## Problem to work on
Two lines in the data below mark the range: the one with "Starting binder, 75" and the one with "Co-folded model of". Return both, along with every line between them, exactly.

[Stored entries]
◇ ◇ ◇ ◇

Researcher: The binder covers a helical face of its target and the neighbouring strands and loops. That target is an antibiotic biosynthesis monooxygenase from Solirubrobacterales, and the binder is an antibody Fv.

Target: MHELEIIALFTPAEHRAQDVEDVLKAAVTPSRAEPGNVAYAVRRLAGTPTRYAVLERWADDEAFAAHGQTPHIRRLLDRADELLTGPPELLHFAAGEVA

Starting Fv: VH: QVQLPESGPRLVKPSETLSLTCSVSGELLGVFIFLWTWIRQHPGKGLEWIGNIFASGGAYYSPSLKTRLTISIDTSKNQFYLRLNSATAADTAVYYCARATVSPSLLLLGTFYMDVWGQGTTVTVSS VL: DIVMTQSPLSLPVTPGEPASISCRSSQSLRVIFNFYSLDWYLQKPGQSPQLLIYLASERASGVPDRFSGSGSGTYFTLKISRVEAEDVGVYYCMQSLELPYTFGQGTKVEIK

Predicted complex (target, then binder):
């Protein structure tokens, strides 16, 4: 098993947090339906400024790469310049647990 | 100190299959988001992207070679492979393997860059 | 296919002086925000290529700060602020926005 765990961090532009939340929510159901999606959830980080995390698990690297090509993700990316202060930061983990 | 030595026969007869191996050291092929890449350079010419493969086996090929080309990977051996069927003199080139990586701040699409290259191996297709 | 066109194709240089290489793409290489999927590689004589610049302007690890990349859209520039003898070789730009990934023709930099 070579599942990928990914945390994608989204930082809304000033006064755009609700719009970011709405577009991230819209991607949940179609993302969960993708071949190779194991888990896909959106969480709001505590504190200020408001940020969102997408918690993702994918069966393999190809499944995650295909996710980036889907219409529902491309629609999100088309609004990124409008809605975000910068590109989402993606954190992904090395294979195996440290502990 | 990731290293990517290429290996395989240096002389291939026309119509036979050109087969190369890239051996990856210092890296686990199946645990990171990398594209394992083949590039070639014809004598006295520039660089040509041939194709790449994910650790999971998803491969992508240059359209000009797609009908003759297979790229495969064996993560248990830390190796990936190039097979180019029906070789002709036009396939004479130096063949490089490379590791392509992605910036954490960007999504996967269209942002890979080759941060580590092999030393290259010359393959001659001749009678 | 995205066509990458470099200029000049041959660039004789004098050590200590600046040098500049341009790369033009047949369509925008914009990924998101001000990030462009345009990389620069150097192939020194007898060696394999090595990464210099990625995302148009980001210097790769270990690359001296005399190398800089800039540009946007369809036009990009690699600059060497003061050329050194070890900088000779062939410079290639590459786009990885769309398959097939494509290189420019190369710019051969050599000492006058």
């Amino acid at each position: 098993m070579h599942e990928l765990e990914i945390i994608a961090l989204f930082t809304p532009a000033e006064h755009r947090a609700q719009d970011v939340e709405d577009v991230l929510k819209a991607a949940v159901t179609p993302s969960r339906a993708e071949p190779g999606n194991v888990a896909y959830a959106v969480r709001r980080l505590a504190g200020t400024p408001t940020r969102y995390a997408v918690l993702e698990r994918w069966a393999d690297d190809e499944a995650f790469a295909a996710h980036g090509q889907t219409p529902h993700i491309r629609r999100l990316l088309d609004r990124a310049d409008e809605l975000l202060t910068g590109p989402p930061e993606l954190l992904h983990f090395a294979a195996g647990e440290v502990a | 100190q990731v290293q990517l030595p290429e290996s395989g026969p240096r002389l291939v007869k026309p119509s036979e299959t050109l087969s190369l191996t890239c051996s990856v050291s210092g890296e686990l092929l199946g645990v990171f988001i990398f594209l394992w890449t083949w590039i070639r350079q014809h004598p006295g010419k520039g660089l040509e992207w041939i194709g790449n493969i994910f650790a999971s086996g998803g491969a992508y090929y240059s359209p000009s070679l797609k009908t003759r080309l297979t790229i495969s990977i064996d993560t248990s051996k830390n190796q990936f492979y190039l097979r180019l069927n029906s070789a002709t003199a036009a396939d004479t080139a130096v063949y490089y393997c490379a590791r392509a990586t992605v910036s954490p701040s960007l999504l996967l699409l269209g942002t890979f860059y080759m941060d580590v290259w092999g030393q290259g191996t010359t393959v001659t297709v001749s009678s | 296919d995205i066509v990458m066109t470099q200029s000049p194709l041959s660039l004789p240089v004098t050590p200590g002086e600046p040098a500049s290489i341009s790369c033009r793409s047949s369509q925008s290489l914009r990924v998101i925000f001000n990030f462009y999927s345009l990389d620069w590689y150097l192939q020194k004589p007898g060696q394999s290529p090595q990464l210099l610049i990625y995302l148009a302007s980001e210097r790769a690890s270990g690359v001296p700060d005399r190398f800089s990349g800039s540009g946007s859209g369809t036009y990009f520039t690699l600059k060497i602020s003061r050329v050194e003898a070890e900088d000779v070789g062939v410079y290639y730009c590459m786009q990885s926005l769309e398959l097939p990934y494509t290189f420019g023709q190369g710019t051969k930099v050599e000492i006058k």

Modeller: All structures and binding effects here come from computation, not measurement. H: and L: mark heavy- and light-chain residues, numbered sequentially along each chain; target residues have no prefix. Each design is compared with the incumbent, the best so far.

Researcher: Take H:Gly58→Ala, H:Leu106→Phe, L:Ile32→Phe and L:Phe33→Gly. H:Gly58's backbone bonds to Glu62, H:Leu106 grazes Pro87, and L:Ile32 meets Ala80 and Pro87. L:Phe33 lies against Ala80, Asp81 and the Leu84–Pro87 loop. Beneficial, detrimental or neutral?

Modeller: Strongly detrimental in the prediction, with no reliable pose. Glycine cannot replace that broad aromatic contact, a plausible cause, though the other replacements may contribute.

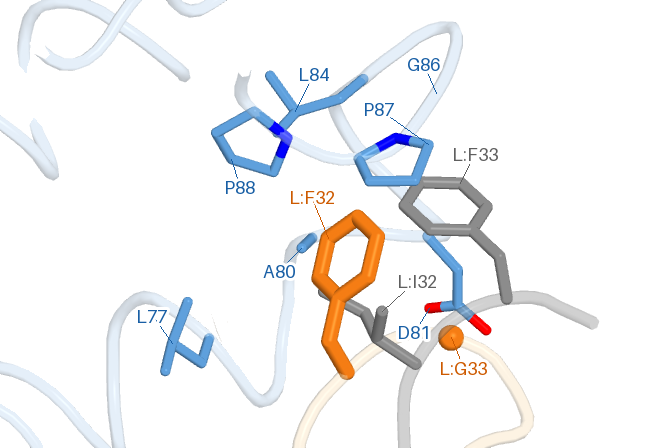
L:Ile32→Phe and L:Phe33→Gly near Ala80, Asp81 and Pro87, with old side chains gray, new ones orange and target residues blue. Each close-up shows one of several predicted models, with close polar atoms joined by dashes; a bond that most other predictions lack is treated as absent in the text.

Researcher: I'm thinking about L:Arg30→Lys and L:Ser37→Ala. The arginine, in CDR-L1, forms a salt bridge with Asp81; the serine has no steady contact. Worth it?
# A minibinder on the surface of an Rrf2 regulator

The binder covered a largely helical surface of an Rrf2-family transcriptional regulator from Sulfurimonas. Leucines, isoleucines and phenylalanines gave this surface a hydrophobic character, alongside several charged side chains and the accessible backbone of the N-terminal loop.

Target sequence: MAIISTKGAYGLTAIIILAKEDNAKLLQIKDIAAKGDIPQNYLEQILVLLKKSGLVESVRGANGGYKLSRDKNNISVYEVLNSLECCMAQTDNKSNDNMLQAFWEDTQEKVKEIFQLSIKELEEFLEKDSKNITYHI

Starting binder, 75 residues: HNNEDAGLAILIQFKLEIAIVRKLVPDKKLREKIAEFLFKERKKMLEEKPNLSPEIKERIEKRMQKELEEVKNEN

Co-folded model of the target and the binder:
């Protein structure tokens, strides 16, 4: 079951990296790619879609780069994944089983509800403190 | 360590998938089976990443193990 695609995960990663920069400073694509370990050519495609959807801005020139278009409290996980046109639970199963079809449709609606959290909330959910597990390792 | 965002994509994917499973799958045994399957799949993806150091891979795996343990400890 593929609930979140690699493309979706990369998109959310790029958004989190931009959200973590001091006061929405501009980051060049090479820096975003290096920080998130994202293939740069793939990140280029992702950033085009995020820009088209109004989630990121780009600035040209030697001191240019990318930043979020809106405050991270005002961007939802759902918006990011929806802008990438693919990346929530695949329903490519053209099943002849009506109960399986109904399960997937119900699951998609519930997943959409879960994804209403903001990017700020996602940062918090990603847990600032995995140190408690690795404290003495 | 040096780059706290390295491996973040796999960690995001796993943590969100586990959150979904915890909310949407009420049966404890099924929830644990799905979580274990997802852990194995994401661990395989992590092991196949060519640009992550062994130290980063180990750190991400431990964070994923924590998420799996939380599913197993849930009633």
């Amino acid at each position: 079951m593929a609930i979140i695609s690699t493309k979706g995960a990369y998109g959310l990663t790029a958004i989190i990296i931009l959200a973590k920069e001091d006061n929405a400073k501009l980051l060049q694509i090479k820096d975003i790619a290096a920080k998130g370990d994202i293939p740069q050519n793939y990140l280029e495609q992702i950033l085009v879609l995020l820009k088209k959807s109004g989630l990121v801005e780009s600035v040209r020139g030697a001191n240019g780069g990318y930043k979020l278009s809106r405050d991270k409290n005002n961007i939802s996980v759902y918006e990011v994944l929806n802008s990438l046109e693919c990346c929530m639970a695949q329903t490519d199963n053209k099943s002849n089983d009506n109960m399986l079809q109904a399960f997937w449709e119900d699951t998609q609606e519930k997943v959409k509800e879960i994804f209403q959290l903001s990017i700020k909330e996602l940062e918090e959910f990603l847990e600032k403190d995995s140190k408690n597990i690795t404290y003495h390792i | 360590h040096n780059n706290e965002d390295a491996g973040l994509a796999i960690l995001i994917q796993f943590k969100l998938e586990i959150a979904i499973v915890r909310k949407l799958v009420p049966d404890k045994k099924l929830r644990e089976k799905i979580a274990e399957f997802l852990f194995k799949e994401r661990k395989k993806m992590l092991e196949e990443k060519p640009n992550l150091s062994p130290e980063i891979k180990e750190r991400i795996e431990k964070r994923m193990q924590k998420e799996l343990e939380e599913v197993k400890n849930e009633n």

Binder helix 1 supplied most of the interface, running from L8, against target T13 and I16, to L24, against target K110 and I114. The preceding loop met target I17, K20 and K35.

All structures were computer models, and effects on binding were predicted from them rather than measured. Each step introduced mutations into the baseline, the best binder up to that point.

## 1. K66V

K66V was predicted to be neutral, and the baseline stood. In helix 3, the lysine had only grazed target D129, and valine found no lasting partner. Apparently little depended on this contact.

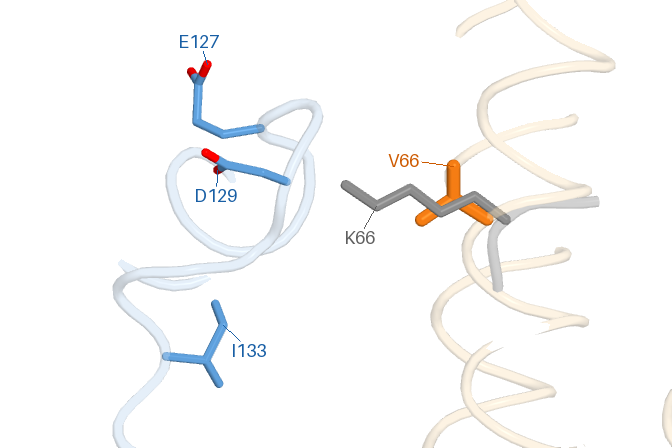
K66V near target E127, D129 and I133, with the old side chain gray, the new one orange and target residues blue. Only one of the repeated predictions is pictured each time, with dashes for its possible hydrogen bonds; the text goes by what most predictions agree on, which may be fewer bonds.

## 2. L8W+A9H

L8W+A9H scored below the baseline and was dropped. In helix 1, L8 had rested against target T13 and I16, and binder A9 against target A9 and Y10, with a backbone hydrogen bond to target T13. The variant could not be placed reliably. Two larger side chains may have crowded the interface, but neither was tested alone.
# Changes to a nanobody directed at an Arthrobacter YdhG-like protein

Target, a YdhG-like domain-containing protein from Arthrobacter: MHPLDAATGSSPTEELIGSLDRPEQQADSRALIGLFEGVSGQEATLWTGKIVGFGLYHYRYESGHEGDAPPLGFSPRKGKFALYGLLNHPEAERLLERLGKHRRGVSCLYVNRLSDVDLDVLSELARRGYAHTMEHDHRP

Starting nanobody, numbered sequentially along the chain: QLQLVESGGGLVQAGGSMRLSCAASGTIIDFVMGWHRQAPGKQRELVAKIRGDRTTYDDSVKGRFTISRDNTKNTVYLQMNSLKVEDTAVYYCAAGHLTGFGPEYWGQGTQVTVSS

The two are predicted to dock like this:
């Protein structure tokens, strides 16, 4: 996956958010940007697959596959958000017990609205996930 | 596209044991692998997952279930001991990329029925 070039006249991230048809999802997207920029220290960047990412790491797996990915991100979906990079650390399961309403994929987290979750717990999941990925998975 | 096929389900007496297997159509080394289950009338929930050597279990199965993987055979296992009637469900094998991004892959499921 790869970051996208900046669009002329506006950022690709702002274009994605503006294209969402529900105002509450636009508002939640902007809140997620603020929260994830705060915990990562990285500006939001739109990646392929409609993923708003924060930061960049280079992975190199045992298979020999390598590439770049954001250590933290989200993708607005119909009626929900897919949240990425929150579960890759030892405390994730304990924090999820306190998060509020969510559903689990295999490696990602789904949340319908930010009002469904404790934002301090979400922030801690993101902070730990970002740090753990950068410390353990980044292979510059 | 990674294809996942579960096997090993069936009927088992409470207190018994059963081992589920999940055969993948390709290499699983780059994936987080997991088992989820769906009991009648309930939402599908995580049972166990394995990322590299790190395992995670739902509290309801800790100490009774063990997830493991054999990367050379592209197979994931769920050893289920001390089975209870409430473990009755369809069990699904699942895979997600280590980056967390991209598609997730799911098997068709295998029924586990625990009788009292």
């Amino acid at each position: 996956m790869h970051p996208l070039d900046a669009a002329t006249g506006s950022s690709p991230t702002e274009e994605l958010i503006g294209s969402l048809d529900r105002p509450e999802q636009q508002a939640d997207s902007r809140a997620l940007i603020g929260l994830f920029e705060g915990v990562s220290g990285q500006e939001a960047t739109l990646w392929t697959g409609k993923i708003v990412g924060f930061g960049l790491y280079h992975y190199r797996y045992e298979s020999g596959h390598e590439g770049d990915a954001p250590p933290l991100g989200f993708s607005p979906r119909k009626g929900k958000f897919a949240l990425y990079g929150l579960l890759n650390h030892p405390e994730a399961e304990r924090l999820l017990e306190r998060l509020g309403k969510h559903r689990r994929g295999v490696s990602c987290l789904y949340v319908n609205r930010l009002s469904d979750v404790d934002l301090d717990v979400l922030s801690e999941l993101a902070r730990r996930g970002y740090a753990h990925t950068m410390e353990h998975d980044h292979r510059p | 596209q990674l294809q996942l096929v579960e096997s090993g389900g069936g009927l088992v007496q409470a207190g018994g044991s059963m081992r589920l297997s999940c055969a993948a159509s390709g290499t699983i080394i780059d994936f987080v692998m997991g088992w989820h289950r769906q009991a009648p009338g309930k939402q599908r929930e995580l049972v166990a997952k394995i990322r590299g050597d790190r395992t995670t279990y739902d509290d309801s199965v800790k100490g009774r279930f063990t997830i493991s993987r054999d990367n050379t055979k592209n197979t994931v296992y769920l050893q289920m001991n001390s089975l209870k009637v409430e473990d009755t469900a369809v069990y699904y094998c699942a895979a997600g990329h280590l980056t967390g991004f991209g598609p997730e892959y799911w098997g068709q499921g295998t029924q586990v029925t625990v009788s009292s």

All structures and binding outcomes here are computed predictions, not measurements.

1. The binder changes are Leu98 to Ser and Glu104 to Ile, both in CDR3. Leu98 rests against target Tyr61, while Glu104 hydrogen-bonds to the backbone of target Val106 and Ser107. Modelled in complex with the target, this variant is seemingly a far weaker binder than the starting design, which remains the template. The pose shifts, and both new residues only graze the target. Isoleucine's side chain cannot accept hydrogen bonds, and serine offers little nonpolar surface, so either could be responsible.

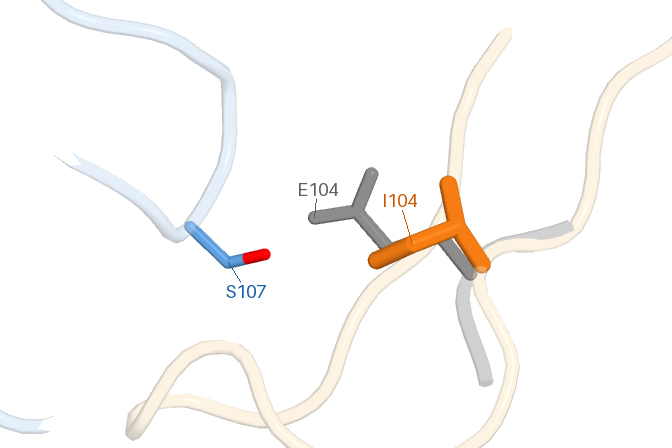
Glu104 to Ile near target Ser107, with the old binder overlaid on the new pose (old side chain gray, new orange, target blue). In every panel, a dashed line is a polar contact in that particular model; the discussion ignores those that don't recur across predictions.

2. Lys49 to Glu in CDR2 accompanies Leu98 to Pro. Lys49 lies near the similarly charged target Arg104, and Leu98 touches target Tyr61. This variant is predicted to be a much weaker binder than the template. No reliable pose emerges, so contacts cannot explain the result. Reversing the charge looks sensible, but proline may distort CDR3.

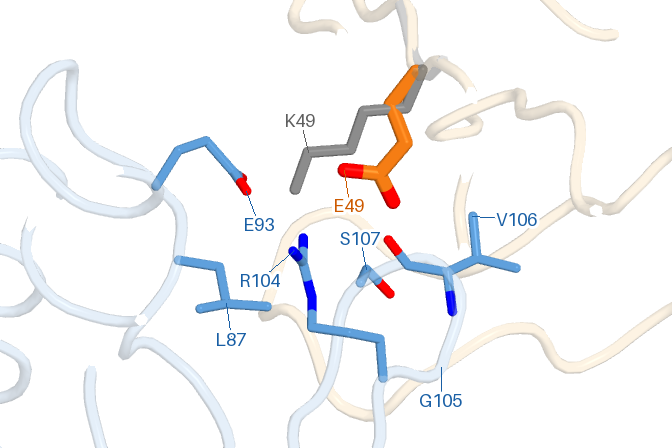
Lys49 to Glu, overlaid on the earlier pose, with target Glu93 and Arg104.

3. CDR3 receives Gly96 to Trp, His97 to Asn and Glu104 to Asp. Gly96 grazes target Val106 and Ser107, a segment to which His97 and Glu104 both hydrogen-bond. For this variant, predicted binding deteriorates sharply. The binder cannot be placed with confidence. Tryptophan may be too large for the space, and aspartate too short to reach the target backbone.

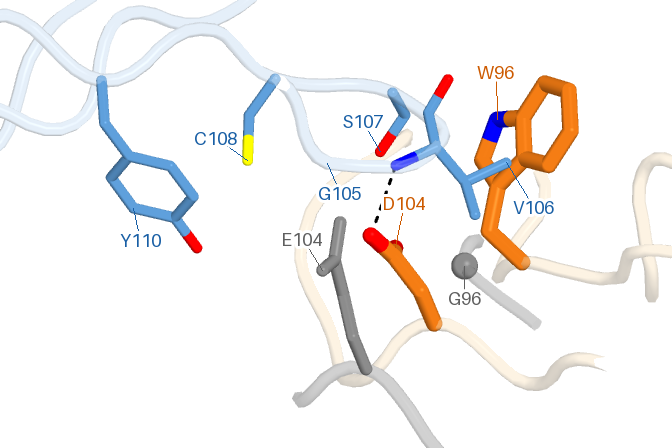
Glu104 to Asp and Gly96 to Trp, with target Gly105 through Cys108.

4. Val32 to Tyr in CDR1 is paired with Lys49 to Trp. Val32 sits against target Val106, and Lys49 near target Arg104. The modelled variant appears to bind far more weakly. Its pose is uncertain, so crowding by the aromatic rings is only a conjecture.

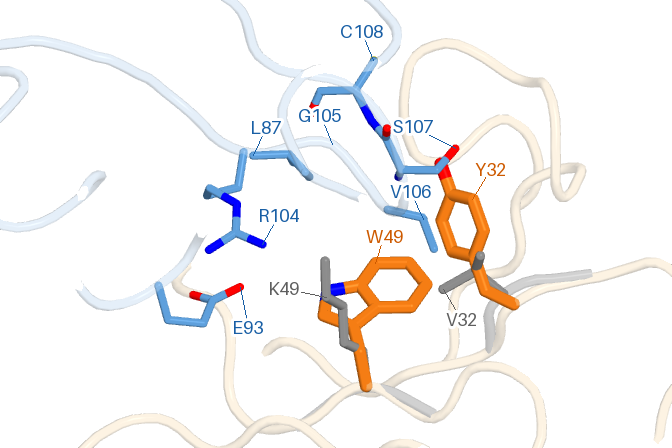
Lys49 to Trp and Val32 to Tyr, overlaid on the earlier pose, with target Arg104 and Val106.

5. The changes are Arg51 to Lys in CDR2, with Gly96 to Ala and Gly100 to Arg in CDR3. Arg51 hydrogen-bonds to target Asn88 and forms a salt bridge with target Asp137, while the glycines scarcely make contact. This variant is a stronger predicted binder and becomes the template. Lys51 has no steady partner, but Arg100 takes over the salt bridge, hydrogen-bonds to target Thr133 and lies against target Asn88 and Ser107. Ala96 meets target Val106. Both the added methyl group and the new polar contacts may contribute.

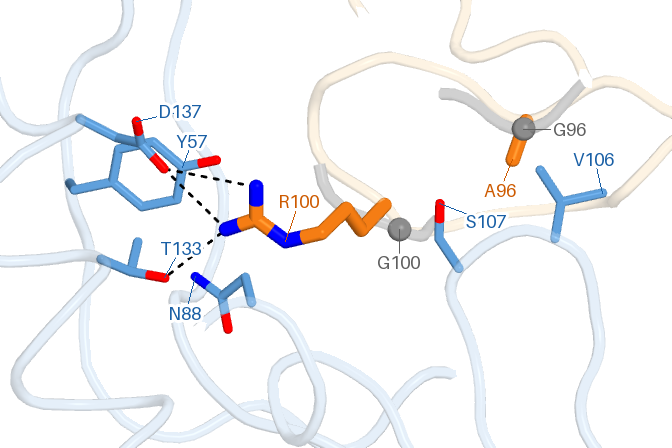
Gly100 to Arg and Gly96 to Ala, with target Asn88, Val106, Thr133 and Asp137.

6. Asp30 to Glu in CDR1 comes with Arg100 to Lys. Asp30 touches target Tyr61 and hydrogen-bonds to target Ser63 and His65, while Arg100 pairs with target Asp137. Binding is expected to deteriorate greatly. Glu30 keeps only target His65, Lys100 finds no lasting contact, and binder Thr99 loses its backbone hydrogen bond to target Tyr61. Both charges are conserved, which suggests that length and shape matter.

◇ ◇ ◇ ◇

## Solved exercise
Starting binder, 75 residues: HNNEDAGLAILIQFKLEIAIVRKLVPDKKLREKIAEFLFKERKKMLEEKPNLSPEIKERIEKRMQKELEEVKNEN

Co-folded model of the target and the binder:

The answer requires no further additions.